### Required work
Which lines run from the line with "I to L at position 66, facing" through the line with "Q: Explain how E" in the entries below? Print them exactly, both ends included, and nothing more.

··· Exercise material ···

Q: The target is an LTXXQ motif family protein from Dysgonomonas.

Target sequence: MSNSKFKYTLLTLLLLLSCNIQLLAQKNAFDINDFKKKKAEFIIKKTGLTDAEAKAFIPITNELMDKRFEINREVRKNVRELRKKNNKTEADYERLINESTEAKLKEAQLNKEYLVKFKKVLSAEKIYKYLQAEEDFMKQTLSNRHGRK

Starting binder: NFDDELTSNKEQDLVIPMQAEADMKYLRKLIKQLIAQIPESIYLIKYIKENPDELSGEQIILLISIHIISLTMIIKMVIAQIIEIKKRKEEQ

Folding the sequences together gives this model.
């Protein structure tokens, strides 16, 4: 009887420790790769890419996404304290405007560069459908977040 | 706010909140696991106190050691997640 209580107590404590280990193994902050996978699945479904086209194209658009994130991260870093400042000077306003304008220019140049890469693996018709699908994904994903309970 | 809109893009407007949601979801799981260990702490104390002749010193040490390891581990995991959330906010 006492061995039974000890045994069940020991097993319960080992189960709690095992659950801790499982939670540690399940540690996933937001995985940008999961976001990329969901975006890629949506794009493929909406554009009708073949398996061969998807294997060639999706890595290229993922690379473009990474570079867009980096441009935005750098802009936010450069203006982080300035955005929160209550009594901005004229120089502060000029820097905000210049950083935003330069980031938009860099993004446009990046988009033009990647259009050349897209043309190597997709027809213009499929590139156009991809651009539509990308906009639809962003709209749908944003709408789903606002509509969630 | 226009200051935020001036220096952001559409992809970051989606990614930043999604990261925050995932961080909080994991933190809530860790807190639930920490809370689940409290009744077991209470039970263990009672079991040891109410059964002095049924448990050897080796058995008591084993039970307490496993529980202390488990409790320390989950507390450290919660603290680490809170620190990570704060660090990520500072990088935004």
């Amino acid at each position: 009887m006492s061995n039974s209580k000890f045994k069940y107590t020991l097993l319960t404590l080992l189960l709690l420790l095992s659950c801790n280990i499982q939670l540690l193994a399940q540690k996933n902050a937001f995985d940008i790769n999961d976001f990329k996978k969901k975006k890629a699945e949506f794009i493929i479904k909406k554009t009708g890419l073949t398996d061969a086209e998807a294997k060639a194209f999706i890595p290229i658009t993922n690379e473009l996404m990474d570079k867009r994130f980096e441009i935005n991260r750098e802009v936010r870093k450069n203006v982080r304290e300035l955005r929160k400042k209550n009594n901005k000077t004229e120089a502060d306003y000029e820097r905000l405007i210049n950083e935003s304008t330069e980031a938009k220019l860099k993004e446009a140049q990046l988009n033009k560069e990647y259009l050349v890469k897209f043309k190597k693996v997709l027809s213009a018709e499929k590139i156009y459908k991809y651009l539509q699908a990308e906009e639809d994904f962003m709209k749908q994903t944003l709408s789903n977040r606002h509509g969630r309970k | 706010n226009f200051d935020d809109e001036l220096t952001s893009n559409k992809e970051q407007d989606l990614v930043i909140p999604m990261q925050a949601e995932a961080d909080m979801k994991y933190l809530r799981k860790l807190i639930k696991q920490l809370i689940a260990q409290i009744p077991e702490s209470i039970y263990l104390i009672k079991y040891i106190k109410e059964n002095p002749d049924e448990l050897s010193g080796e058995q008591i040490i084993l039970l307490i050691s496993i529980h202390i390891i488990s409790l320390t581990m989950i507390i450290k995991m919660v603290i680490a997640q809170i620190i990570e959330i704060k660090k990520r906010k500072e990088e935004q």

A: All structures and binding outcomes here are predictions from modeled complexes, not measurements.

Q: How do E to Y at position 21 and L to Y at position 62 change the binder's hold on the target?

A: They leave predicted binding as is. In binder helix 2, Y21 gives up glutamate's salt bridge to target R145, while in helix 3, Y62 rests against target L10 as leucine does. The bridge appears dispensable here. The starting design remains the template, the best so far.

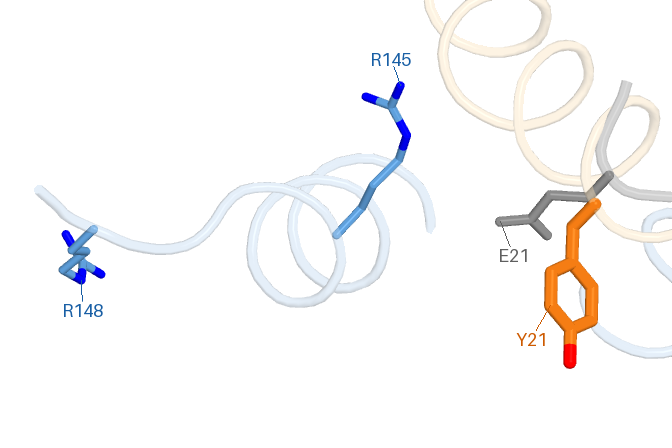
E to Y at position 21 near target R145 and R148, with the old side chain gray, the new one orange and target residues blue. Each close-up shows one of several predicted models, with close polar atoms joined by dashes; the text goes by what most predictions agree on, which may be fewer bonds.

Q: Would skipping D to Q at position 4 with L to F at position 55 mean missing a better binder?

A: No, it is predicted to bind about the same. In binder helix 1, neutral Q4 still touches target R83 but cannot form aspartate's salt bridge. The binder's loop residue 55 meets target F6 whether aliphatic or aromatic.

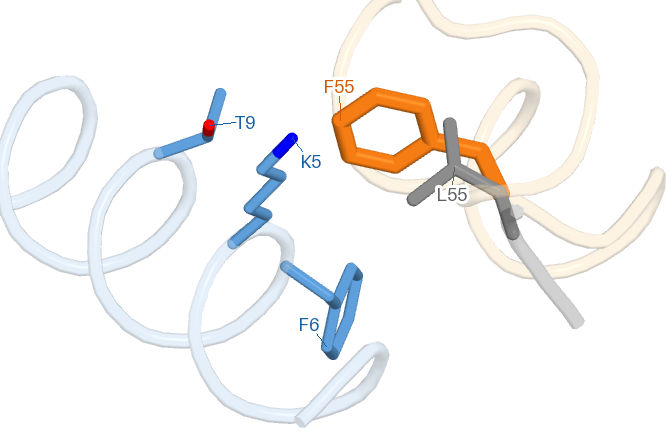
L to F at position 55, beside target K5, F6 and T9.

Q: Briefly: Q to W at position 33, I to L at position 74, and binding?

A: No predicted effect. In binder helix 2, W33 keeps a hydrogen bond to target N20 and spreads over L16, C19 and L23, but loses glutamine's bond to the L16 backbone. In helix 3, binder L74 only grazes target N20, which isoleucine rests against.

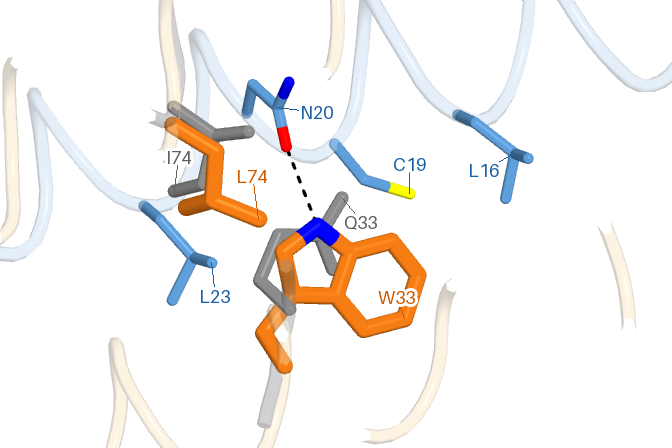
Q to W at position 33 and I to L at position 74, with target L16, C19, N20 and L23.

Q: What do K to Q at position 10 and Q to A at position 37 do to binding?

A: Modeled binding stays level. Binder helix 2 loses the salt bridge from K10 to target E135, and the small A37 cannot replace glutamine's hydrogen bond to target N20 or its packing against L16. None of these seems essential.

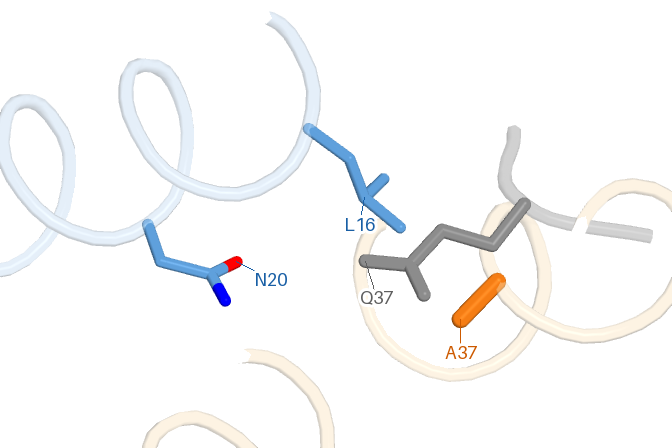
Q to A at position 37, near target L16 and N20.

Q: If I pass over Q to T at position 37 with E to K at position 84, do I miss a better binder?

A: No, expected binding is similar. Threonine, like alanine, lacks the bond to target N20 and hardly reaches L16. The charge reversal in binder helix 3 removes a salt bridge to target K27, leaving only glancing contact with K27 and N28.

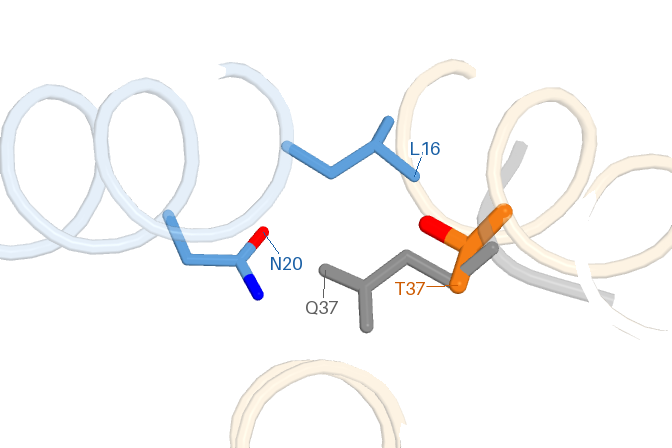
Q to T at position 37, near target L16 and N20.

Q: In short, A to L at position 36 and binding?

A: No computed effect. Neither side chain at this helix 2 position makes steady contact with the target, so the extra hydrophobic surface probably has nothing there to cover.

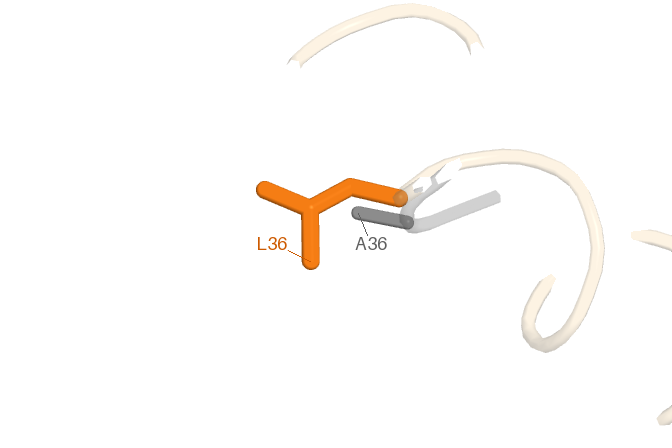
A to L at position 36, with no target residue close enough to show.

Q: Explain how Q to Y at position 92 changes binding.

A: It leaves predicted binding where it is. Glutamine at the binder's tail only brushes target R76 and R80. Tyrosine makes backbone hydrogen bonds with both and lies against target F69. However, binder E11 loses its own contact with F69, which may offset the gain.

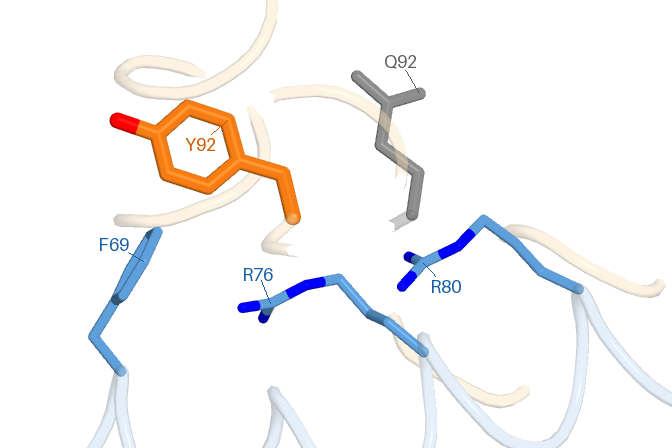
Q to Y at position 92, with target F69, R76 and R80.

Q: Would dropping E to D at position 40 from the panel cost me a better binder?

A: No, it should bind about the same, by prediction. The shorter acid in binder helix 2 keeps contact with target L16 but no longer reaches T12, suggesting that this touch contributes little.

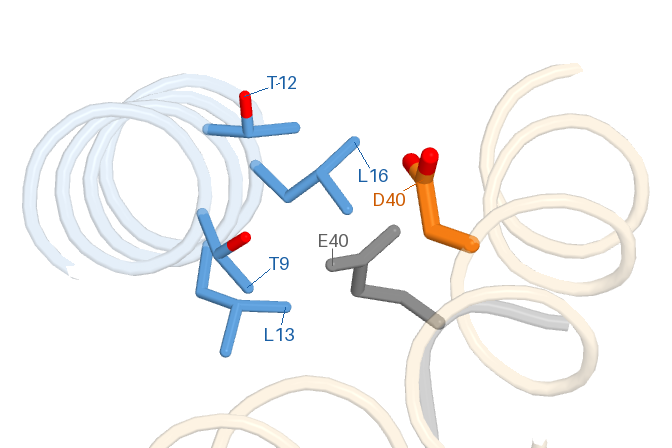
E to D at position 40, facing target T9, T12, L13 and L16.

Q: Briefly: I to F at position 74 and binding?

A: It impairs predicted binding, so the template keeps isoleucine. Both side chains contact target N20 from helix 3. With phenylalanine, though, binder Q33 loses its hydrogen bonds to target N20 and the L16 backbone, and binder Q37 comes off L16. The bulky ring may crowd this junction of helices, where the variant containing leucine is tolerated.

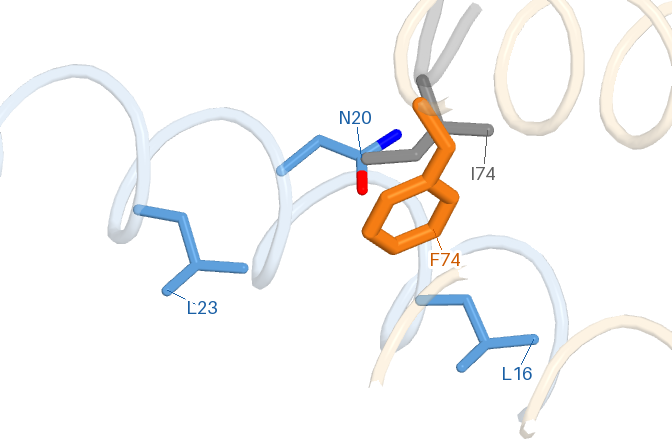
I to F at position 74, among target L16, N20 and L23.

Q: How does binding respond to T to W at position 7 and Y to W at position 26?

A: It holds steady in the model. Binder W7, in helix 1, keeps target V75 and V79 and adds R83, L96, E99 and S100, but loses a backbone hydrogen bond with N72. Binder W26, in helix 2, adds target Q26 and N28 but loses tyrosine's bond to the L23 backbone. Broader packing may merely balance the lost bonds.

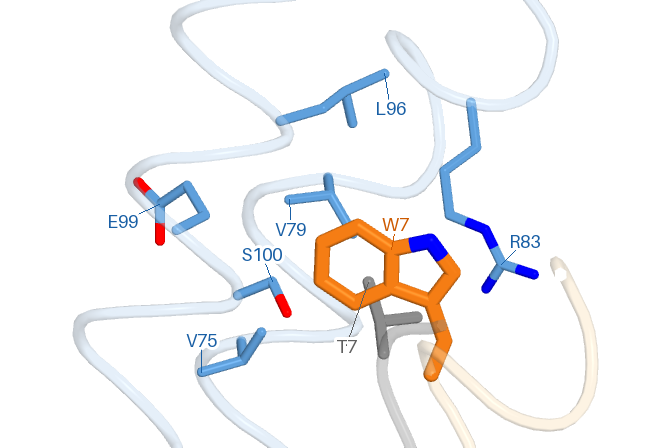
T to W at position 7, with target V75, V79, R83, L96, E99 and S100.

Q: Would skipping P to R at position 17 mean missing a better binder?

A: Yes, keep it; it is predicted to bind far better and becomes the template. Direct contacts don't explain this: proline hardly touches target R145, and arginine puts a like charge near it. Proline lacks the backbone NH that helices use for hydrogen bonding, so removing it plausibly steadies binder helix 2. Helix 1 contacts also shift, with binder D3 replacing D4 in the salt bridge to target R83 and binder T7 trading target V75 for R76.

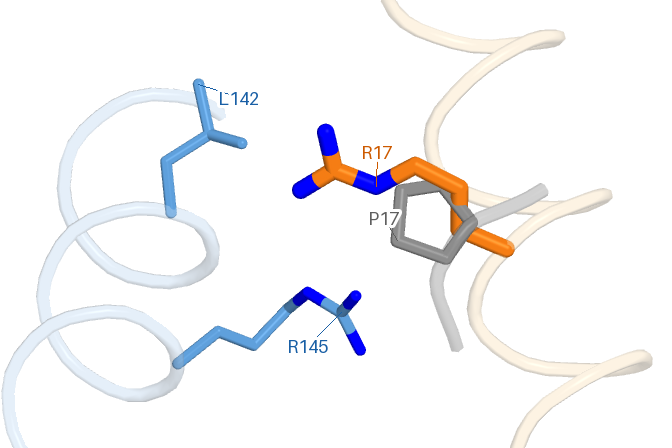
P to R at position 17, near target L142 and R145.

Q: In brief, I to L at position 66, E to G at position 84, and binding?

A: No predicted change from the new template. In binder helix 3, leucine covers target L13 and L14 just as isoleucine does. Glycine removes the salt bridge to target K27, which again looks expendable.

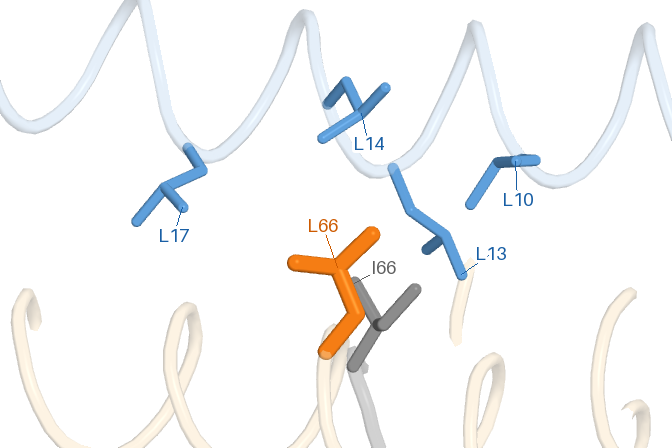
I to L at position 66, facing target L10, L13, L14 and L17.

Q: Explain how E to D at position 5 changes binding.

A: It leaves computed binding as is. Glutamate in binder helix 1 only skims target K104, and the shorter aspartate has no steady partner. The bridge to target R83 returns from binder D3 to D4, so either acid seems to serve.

···

### Output for this task
I to L at position 66, facing target L10, L13, L14 and L17.

Q: Explain how E to D at position 5 changes binding.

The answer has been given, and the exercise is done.